Образ Гамлета. Предварительные замечания
«Гамлет» не отрезок действительности, а произведение драматурга. Герой — не живой человек, а художественный образ, созданный писателем так, чтобы произвести на нас определенное впечатление. Шекспир достиг того, к чему стремился, и мы воспринимаем Гамлета как живого человека. Соответственно многие разборы трагедии построены как психологические этюды, исследующие характер героя. Это вполне понятная аберрация, подменяющая изучение образа, созданного художником, рассмотрением человеческого поведения и его мотивов. Отрицать пользу такого анализа было бы неверно, из него можно извлечь, несомненно, интересные выводы. Безусловно, что к этому нас подталкивает Шекспир, заставивший поверить в человеческую реальность Гамлета и окружающих его лиц. Такое отношение к персонажам трагедии подкрепляют и те критики, которые видели и видят в ней несомненную жизненную правду. А поведение Гамлета часто рассматривают с позиций психологического правдоподобия. Но с такой точки зрения оно часто оказывается необъяснимым и загадочным.
Стремясь понять трагедию, мы должны отказаться от такого подхода. Это не означает, что мы отрицаем жизненную правду произведения. Но это та правда, которую утверждает художник, та правда, которую видит он, и к тому же утверждаемая средствами именно его искусства. У Шекспира своя логика, иногда расходящаяся с общепризнанными понятиями. В тех случаях, когда это обнаруживается, не будем видеть в этом промаха или ошибки, а постараемся понять, почему он изображает события и поступки именно так.
В начале действия Гамлет еще не появляется на сцене, но о нем упоминают, и это более многозначительно, чем кажется на первый взгляд. В самом деле, ночные стражи — гвардия короля. Почему же они не докладывают о появлении Призрака, как должно,- «по начальству»,- кому-нибудь из приближенных короля, хотя бы Полонию, а привлекают Горацио, друга принца, а тот, убедившись в том, что Призрак похож на покойного короля, советует рассказать об этом не нынешнему королю, а Гамлету, не имеющему никакой власти и еще не провозглашенному наследником короны?

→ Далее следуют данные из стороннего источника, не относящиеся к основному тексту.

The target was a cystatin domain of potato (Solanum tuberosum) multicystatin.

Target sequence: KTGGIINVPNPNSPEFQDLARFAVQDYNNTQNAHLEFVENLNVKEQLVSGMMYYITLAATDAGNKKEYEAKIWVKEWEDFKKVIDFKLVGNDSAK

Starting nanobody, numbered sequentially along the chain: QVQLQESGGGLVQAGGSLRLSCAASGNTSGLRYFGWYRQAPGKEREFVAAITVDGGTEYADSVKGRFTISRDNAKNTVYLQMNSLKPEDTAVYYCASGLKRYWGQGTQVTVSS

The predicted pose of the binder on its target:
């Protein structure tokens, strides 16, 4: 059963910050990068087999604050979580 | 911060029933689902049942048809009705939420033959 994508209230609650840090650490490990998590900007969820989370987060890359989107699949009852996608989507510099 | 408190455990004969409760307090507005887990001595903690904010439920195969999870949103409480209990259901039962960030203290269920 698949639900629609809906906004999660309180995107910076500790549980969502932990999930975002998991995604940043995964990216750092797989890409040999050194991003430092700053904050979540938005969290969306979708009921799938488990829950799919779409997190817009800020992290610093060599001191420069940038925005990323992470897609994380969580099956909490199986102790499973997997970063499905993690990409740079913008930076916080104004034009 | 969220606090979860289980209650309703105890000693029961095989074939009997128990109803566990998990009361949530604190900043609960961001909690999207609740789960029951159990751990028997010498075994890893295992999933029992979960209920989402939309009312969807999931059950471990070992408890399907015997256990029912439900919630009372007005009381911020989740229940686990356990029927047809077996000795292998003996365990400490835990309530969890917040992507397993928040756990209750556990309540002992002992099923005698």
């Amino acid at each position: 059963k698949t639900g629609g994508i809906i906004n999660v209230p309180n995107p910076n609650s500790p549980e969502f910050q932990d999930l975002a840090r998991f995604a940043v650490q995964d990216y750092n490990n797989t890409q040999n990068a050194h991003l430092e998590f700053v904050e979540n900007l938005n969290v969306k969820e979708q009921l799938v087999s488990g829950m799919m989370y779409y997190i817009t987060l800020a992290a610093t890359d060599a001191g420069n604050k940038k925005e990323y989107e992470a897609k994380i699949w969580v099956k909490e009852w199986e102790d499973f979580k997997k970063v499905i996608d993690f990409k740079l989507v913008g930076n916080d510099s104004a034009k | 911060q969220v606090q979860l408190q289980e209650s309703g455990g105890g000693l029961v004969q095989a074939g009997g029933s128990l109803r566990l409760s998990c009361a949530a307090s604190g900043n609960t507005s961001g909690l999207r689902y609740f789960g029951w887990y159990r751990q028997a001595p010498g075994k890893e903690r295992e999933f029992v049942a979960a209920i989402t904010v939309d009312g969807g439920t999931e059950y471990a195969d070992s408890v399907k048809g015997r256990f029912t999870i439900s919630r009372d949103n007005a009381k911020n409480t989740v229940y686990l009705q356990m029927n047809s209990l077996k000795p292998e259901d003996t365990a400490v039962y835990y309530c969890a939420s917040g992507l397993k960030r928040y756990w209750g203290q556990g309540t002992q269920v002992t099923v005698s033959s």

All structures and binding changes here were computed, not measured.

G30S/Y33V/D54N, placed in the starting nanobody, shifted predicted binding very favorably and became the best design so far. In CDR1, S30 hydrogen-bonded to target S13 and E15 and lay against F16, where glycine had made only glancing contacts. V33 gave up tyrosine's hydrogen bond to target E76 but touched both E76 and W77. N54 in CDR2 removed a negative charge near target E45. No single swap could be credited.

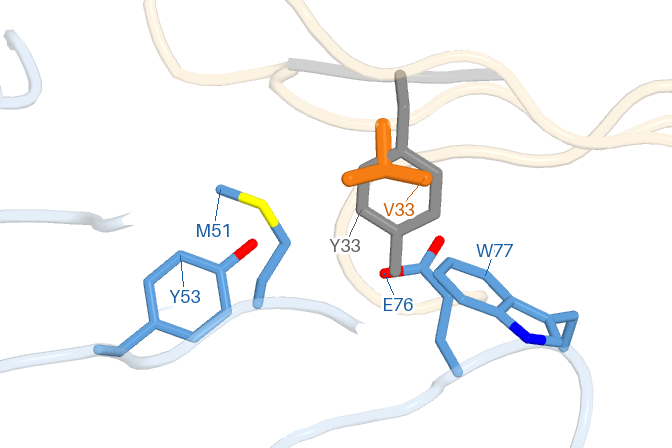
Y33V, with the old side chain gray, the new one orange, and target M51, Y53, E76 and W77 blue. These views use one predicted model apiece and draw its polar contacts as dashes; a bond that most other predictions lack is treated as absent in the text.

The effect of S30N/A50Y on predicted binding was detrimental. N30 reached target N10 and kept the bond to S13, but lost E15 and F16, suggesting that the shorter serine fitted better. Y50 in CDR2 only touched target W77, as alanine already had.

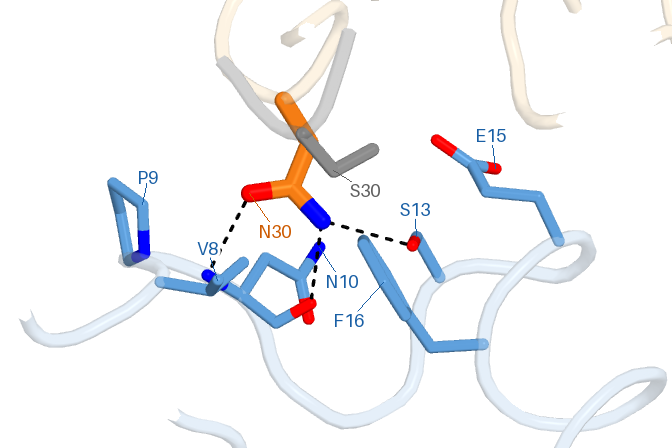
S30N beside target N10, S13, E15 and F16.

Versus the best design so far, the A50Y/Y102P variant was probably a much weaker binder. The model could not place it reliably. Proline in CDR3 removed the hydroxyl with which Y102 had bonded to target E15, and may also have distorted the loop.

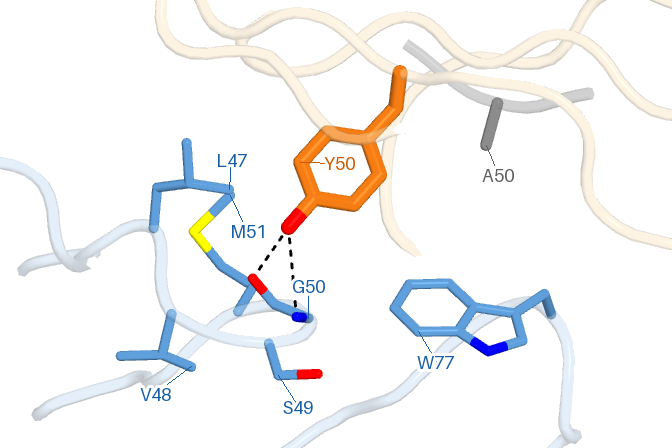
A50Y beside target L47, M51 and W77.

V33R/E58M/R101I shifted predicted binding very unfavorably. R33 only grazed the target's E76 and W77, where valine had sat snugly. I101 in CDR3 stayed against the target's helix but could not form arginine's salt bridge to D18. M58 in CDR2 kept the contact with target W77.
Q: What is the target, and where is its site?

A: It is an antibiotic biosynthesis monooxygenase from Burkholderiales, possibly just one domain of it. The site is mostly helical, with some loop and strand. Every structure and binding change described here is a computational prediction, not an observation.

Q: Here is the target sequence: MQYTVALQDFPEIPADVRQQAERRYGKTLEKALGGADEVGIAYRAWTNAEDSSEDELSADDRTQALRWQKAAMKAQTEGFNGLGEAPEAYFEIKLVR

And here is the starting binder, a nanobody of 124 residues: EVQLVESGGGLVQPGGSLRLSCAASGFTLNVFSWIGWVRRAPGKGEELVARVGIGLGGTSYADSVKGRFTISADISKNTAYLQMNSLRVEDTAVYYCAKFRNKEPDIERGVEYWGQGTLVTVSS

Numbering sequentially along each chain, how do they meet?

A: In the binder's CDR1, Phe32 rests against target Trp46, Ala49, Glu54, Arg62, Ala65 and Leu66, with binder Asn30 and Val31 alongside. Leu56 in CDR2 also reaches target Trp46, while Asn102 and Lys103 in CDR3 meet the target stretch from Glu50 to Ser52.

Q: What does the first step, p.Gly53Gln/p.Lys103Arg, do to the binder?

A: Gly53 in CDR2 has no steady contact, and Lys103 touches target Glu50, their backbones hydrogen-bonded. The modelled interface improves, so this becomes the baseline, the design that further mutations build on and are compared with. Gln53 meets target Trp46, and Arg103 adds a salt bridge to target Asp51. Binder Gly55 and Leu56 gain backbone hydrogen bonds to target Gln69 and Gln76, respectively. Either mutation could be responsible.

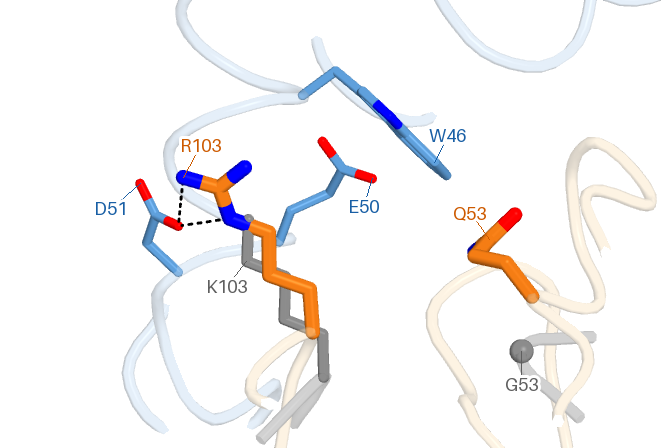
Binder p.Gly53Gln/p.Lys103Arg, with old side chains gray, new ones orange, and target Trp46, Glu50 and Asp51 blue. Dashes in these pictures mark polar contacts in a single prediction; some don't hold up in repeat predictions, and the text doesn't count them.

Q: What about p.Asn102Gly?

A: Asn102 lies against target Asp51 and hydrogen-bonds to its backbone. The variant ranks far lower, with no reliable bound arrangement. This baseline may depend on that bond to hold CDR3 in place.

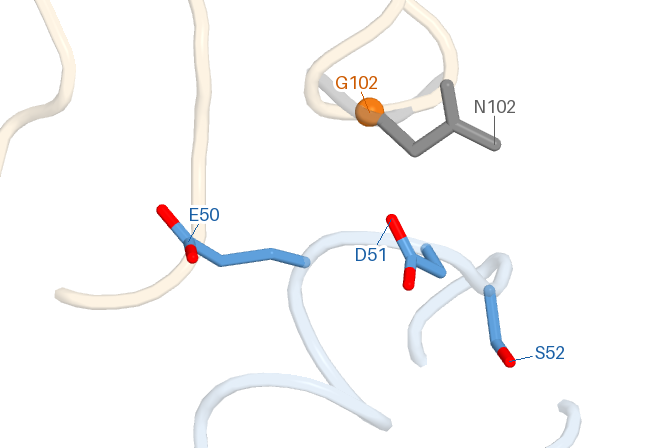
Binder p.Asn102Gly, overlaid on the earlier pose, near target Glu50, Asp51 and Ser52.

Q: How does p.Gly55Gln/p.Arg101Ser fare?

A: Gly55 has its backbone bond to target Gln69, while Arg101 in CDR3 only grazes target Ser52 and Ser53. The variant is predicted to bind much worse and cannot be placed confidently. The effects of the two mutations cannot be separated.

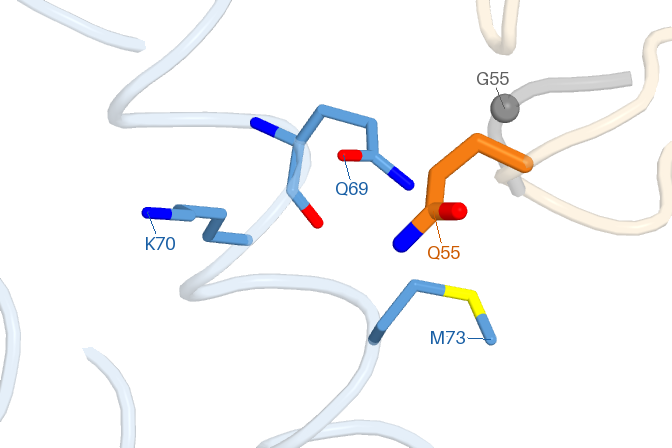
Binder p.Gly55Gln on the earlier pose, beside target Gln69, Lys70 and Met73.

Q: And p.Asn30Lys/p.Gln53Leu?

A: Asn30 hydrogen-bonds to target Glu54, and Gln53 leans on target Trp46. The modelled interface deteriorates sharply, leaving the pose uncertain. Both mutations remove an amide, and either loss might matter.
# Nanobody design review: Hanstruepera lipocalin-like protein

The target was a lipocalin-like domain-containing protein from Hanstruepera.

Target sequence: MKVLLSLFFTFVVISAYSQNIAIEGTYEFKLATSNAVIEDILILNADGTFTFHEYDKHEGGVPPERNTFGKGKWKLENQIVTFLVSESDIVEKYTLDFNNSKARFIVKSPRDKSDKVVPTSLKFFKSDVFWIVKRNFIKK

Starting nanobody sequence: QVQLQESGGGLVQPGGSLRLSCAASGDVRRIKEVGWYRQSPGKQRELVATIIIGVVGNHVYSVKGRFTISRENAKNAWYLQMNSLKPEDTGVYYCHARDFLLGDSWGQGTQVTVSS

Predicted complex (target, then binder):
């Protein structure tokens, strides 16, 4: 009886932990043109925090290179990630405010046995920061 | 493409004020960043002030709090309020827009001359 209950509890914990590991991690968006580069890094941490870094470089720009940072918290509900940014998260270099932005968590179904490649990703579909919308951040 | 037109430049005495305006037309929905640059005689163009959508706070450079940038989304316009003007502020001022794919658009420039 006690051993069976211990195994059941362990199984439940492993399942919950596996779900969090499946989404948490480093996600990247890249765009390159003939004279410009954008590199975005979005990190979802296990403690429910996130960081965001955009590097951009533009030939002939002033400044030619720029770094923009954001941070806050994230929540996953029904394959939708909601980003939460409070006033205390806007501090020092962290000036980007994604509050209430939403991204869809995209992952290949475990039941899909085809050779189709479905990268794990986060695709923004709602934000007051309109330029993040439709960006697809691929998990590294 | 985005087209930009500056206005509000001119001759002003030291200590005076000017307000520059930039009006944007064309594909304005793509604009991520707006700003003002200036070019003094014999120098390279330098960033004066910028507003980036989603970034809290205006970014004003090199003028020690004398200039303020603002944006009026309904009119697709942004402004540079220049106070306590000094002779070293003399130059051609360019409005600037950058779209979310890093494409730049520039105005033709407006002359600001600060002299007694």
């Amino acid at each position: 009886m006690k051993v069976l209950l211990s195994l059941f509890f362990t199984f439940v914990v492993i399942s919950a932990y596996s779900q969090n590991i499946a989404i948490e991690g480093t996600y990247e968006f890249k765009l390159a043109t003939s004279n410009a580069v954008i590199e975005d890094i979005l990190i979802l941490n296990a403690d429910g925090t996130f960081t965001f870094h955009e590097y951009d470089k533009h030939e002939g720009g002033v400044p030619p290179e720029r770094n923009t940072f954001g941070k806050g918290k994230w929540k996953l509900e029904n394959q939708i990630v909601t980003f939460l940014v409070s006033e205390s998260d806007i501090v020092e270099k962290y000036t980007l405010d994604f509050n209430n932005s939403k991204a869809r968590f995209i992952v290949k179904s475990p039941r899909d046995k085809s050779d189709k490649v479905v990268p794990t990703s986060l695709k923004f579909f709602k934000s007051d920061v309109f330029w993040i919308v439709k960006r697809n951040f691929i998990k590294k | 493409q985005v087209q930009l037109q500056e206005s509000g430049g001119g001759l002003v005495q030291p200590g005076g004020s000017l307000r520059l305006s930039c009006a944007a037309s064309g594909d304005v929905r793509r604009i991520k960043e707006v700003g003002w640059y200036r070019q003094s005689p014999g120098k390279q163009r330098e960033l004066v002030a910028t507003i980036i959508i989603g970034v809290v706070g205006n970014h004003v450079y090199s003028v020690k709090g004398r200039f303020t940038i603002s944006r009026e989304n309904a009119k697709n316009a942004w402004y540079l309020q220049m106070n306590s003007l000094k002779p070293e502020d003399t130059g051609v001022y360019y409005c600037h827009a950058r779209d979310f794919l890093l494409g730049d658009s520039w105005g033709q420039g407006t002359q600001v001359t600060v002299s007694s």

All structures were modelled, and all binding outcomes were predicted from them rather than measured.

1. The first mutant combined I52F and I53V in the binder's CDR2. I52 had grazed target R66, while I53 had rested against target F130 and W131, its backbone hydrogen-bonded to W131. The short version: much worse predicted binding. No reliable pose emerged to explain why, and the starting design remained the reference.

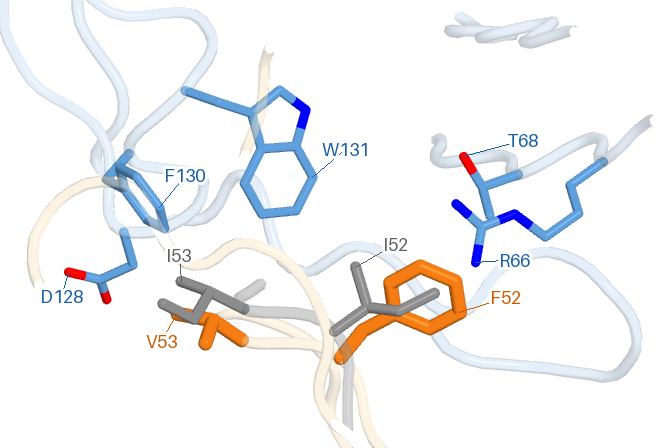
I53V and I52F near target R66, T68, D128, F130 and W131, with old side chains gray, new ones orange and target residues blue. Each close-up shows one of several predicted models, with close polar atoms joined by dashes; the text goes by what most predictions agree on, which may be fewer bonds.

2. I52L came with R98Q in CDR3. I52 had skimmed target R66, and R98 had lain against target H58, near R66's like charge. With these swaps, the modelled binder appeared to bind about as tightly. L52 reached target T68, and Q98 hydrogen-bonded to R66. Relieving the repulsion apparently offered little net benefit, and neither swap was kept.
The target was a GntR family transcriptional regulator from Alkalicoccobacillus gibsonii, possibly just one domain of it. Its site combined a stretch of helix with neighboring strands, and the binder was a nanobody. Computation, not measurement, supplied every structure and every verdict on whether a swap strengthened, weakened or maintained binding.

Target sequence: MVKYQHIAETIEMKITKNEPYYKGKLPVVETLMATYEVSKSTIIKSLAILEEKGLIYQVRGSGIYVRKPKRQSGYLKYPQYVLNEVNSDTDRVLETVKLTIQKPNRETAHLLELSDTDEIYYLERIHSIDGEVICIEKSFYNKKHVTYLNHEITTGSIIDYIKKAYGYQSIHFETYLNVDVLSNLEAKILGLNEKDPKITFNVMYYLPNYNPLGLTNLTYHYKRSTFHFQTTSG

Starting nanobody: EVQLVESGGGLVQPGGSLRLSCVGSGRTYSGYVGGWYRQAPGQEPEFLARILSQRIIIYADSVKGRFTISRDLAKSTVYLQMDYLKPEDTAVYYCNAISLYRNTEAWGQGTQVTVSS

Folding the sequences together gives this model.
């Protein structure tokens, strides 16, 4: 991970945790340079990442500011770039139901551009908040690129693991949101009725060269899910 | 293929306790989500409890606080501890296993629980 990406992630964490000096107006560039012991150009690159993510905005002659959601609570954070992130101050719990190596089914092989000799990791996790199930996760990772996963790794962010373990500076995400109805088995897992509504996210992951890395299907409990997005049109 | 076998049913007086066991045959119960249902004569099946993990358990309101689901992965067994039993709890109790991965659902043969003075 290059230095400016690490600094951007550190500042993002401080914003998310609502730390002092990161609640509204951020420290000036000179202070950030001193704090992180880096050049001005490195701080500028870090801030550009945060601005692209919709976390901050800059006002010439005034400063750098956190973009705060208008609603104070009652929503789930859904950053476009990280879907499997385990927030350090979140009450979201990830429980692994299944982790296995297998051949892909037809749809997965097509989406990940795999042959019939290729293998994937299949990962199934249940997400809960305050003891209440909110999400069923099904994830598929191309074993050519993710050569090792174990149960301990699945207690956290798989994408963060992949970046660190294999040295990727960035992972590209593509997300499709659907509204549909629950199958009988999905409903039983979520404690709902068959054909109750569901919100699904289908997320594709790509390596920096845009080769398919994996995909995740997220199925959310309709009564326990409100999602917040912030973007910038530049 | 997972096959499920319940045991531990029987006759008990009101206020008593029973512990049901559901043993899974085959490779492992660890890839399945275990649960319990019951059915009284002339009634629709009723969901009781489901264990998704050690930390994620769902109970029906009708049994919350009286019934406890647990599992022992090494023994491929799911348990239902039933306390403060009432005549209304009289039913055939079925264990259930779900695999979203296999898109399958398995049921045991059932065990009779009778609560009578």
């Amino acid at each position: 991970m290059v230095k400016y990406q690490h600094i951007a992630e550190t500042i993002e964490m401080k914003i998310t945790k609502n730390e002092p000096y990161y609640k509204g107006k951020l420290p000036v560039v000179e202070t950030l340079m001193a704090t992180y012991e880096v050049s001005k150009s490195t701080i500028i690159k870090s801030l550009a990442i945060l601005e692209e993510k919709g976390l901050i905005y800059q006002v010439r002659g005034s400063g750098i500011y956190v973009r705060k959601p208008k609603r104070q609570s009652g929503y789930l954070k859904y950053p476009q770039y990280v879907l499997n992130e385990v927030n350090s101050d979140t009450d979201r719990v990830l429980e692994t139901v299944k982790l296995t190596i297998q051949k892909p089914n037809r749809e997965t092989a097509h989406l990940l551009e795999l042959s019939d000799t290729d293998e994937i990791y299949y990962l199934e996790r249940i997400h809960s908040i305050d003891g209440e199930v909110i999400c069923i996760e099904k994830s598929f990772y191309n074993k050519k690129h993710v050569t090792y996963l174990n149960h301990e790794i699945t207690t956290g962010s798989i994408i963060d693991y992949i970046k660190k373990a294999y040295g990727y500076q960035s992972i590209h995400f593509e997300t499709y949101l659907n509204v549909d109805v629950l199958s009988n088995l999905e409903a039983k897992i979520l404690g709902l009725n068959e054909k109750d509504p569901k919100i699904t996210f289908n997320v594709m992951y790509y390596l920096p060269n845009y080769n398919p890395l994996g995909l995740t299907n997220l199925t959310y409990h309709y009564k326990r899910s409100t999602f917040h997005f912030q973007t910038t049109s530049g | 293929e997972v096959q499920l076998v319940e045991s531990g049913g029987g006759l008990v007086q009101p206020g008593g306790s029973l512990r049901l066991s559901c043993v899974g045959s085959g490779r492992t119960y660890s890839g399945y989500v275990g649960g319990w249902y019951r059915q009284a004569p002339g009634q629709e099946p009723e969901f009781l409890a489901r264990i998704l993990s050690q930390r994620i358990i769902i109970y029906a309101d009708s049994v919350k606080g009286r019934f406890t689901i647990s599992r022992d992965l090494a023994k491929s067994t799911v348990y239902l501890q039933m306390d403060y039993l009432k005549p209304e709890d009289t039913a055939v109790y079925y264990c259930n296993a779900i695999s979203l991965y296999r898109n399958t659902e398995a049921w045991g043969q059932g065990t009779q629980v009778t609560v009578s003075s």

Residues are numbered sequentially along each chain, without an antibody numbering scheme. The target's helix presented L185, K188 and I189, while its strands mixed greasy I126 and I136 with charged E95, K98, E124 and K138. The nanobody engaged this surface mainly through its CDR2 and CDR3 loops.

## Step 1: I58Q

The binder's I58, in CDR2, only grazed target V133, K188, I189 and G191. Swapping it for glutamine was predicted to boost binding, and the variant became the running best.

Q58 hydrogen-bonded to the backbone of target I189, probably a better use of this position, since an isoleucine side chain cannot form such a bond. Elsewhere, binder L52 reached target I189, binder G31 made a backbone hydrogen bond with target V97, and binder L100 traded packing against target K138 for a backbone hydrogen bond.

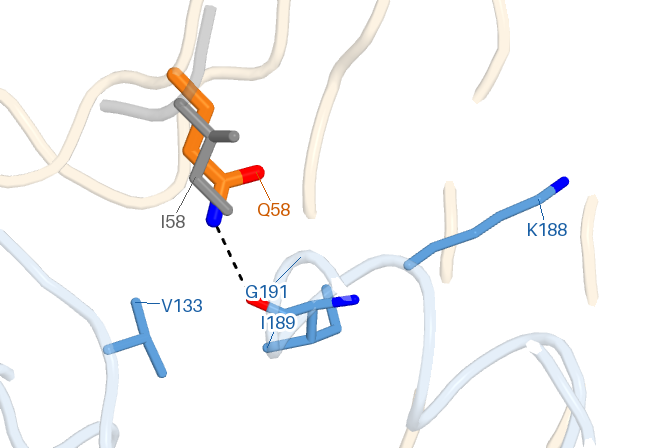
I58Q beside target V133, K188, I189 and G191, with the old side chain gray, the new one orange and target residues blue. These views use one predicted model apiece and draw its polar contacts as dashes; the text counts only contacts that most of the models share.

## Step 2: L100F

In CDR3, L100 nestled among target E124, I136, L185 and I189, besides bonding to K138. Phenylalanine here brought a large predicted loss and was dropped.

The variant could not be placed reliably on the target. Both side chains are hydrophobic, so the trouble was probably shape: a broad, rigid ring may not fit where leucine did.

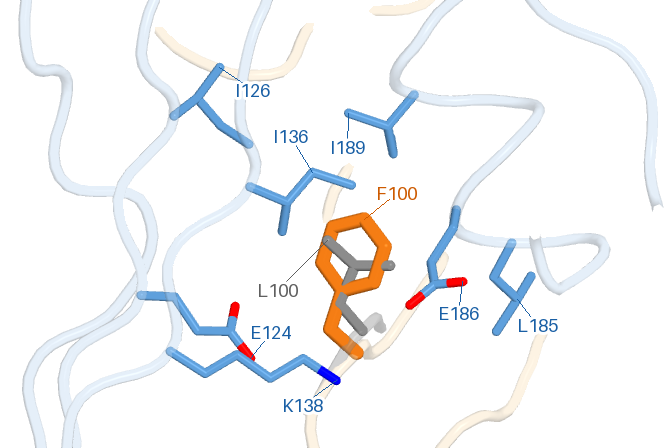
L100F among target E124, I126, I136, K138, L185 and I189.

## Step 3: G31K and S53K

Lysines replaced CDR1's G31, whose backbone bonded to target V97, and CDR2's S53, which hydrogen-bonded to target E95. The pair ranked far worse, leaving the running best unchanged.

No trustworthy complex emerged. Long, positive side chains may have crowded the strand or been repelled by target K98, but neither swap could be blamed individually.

Можно, конечно, сказать, что Марцелл и Бернардо в душе сочувствуют не новому королю, а обойденному им принцу, что Горацио они позвали как человека ученого и потому способного объясниться с Призраком. Но все подобные оправдания лишены смысла. Шекспир строит действие не по датскому уставу караульной службы, а сразу направляет внимание зрителей на фигуру датского принца.
Точно так же выделил он ее черным костюмом, резко контрастирующим с красочными одеждами придворных. Все принарядились ради важной церемонии, обозначающей начало нового царствования, лишь один в этой пестрой толпе в траурном одеянии — Гамлет. Его первые слова, реплика про себя, по-видимому, произносимая на авансцене и обращенная к зрителям: «Племянник пусть, но уж никак не милый» — сразу подчеркивает, что не только нарядом, но всем существом он не принадлежит к покорному и раболепному сонму тех, кто окружает короля.
Гамлет сдерживал себя, отвечая королю и матери. Оставшись один, он в страстной речи изливает душу. В современном нам театре монологи исполняются как размышление героя, беседующего с самим собой. В театре Шекспира актер выходил на авансцену и обращался к зрителям, объясняя им, что с ним происходит. Эта разница между теперешним и тогдашним исполнением монологов таит в себе принципиальное стилевое различие. Теперь монолог психологически оправдан, актер «играет» размышление, стремясь придать своей речи правдоподобный характер. На сцене шекспировского «Глобуса» монолог был откровенной условностью, которая считалась естественной среди других условностей сцены того времени.
Значит ли это, что чувства, выражаемые в монологе, неестественны и тоже условны? Отнюдь. Условным является прием, когда актер делает своими поверенными сотни зрителей, перед которыми он обнажает душу. В театре Шекспира не было «четвертой» стены, предполагаемой в реалистическом театре. Однако публичность самовыражения героя не делала его чувства условными.